[Collected data entries]
============================================================
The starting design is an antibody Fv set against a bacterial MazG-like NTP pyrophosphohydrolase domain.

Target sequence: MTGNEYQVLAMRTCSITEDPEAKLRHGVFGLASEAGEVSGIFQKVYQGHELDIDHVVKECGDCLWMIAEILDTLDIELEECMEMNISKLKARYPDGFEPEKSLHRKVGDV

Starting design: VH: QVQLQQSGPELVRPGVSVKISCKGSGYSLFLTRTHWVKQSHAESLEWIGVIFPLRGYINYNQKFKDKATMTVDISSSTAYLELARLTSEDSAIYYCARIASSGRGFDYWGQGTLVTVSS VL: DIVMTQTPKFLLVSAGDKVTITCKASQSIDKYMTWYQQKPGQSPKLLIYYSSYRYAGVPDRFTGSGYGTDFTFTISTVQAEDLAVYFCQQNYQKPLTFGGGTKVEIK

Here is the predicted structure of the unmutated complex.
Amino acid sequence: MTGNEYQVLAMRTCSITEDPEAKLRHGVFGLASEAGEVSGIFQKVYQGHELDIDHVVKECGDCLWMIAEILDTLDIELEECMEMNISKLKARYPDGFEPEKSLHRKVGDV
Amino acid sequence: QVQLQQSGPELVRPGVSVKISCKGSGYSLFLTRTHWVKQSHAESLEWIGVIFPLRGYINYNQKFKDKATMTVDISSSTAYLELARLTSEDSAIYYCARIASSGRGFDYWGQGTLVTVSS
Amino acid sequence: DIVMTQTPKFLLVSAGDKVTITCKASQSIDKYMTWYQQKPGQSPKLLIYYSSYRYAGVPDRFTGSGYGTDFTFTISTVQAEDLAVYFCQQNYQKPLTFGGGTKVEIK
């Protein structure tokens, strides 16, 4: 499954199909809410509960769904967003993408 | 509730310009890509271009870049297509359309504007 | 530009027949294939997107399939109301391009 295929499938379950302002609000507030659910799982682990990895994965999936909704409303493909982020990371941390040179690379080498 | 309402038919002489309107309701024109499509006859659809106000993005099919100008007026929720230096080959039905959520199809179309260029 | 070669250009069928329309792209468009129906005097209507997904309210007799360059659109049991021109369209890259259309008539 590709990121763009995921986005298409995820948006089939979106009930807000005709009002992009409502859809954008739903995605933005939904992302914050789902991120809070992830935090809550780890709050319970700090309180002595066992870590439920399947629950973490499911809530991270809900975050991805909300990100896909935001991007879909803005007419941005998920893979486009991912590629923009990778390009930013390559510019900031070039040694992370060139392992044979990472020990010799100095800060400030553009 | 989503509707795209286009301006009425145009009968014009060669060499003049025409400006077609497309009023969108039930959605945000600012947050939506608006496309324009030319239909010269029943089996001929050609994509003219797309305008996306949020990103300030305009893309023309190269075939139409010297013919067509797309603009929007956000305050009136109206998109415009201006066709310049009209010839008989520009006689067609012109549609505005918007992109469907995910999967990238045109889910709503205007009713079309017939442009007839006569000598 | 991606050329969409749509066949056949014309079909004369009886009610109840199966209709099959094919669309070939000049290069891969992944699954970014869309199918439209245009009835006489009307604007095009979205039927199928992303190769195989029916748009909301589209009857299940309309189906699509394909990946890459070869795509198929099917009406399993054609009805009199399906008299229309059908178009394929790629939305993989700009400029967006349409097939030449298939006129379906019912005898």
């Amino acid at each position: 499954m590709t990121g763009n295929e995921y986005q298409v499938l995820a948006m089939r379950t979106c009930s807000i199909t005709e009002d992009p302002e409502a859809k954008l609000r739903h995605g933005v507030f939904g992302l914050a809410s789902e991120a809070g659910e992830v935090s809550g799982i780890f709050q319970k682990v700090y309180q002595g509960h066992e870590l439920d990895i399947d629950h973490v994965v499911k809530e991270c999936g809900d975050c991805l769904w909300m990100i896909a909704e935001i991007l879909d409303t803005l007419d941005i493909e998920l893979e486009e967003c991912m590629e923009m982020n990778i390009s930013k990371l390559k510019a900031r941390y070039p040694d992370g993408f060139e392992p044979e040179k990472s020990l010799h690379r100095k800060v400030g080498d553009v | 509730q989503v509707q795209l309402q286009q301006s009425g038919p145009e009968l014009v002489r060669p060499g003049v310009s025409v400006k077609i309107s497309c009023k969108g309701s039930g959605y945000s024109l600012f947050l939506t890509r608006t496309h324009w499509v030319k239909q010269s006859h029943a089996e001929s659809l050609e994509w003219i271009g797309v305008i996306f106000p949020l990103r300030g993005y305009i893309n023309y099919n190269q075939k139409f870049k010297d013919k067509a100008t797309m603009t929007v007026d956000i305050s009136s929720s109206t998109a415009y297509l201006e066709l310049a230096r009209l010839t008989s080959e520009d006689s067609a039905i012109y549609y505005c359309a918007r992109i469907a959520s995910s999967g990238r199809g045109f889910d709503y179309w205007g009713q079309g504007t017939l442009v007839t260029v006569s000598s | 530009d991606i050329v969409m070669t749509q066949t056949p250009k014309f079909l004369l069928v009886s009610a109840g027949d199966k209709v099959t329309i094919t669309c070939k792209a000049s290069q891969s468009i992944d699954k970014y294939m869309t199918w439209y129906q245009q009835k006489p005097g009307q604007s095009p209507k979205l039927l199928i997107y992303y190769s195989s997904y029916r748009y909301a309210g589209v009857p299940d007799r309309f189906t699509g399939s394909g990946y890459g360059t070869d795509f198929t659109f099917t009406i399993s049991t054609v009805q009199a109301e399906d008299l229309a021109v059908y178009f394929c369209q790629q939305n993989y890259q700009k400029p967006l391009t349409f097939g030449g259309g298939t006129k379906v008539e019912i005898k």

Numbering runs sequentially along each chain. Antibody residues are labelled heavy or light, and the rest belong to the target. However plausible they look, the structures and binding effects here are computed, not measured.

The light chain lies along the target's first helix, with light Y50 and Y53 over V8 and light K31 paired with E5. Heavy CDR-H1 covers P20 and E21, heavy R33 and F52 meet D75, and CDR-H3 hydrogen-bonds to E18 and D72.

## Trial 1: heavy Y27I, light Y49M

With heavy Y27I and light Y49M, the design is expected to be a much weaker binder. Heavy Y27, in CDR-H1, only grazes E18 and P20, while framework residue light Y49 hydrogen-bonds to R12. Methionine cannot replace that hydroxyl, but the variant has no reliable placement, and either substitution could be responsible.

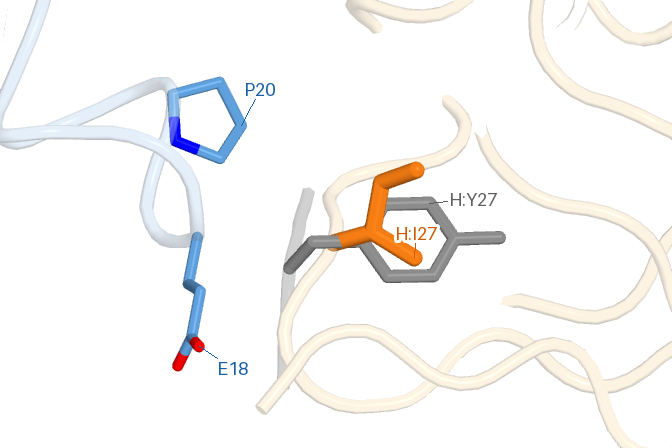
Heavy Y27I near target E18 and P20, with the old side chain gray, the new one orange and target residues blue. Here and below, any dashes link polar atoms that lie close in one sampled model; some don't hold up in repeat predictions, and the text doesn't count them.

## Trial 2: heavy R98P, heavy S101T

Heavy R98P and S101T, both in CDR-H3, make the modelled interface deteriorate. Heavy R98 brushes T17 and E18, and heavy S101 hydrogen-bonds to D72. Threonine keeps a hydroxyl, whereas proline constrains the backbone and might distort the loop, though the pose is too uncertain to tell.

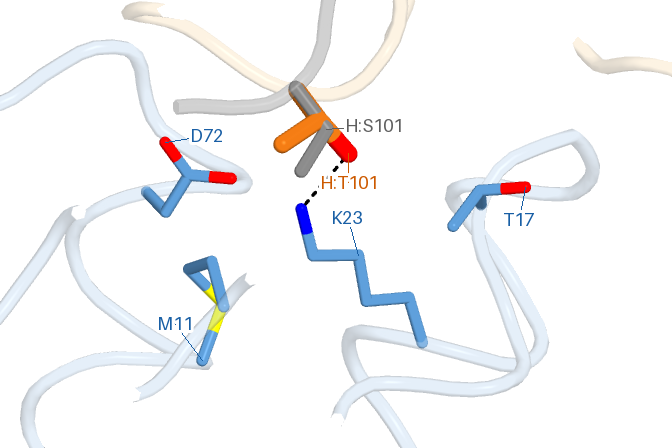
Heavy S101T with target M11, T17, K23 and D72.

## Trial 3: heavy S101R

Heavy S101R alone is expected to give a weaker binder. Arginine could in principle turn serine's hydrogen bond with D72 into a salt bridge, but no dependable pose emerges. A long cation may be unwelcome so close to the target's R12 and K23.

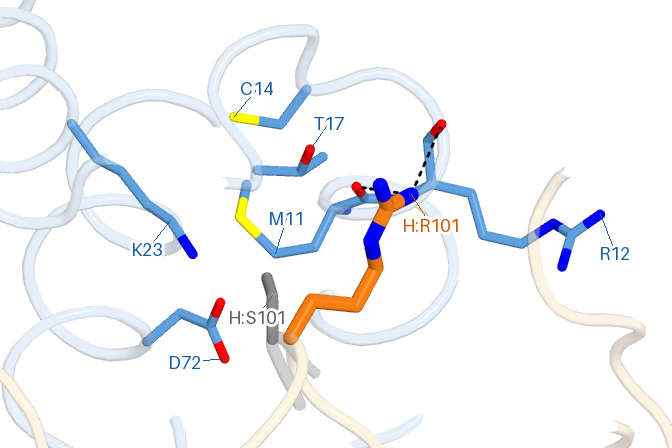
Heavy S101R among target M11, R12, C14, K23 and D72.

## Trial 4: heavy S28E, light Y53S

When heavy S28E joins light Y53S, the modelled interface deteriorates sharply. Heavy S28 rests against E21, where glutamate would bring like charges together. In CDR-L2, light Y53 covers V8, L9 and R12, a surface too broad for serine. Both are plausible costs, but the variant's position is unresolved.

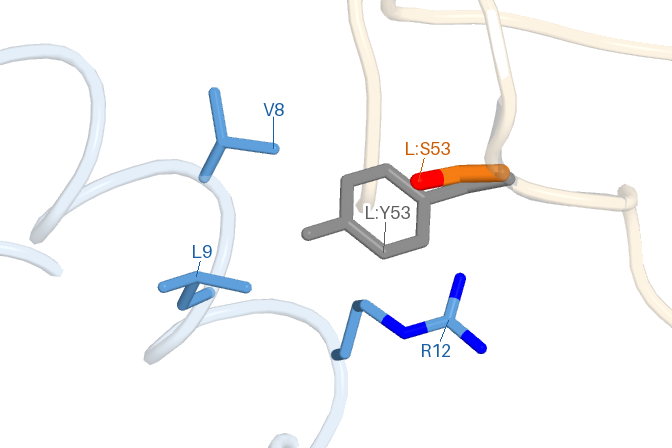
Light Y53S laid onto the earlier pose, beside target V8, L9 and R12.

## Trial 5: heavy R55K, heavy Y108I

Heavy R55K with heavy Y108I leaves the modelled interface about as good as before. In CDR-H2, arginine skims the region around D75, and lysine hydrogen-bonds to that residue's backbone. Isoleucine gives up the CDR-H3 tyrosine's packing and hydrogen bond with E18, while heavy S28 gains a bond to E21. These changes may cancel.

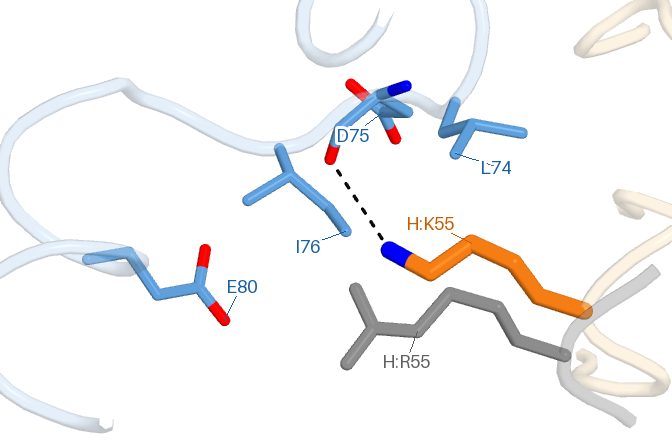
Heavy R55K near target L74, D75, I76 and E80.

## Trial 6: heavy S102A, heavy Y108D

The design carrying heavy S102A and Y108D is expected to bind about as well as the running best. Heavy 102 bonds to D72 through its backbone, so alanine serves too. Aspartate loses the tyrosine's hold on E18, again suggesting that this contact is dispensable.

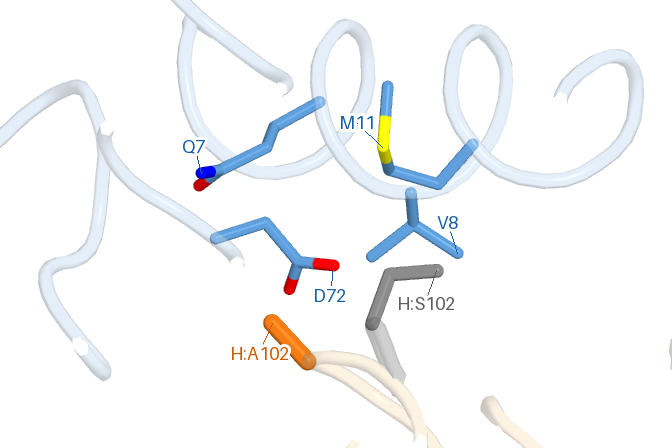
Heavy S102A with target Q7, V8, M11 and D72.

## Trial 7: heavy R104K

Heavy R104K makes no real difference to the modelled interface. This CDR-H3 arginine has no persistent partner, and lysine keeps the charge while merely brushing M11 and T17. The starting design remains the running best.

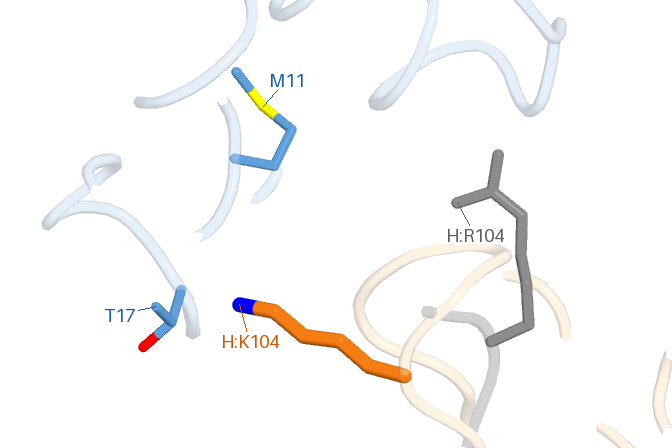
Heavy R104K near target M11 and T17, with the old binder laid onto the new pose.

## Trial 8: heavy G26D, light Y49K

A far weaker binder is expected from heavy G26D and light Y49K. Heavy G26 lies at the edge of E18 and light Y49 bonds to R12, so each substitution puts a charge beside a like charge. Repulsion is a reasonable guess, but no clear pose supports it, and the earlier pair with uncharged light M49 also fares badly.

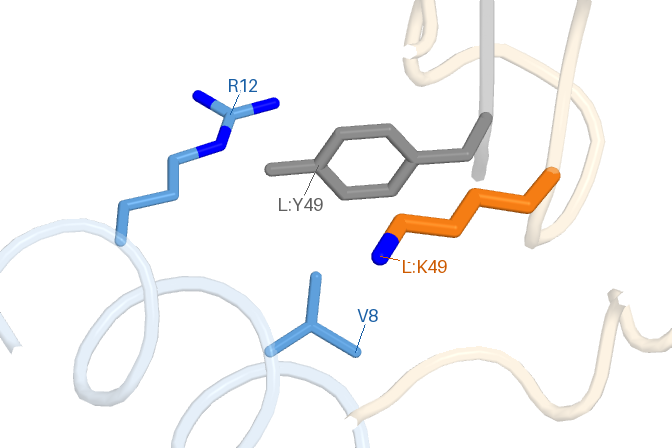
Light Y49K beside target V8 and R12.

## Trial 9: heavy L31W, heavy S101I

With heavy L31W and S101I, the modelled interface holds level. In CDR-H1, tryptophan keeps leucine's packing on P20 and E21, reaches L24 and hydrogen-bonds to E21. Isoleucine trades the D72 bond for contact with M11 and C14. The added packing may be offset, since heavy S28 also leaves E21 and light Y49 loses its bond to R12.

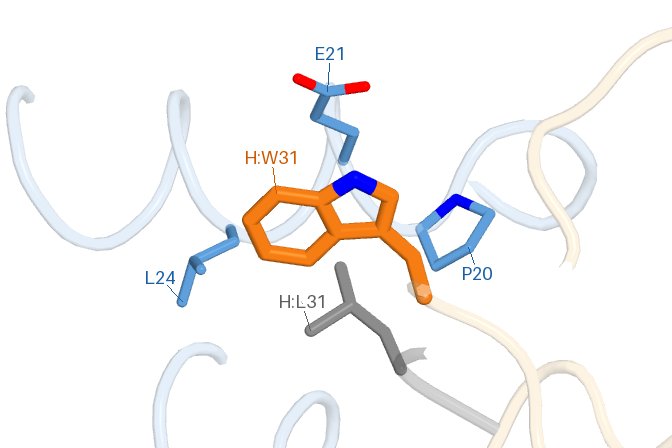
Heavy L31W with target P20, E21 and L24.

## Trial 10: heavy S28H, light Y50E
============================================================
WHAT YOU NEED TO DO:
Copy out each line of the data above, exactly, if it lies between the line holding "Heavy S101R among" and the line holding "## Trial 4: heavy S28E, light Y53S", inclusive; copy no other line.

RESULT BELOW:
Heavy S101R among target M11, R12, C14, K23 and D72.

## Trial 4: heavy S28E, light Y53S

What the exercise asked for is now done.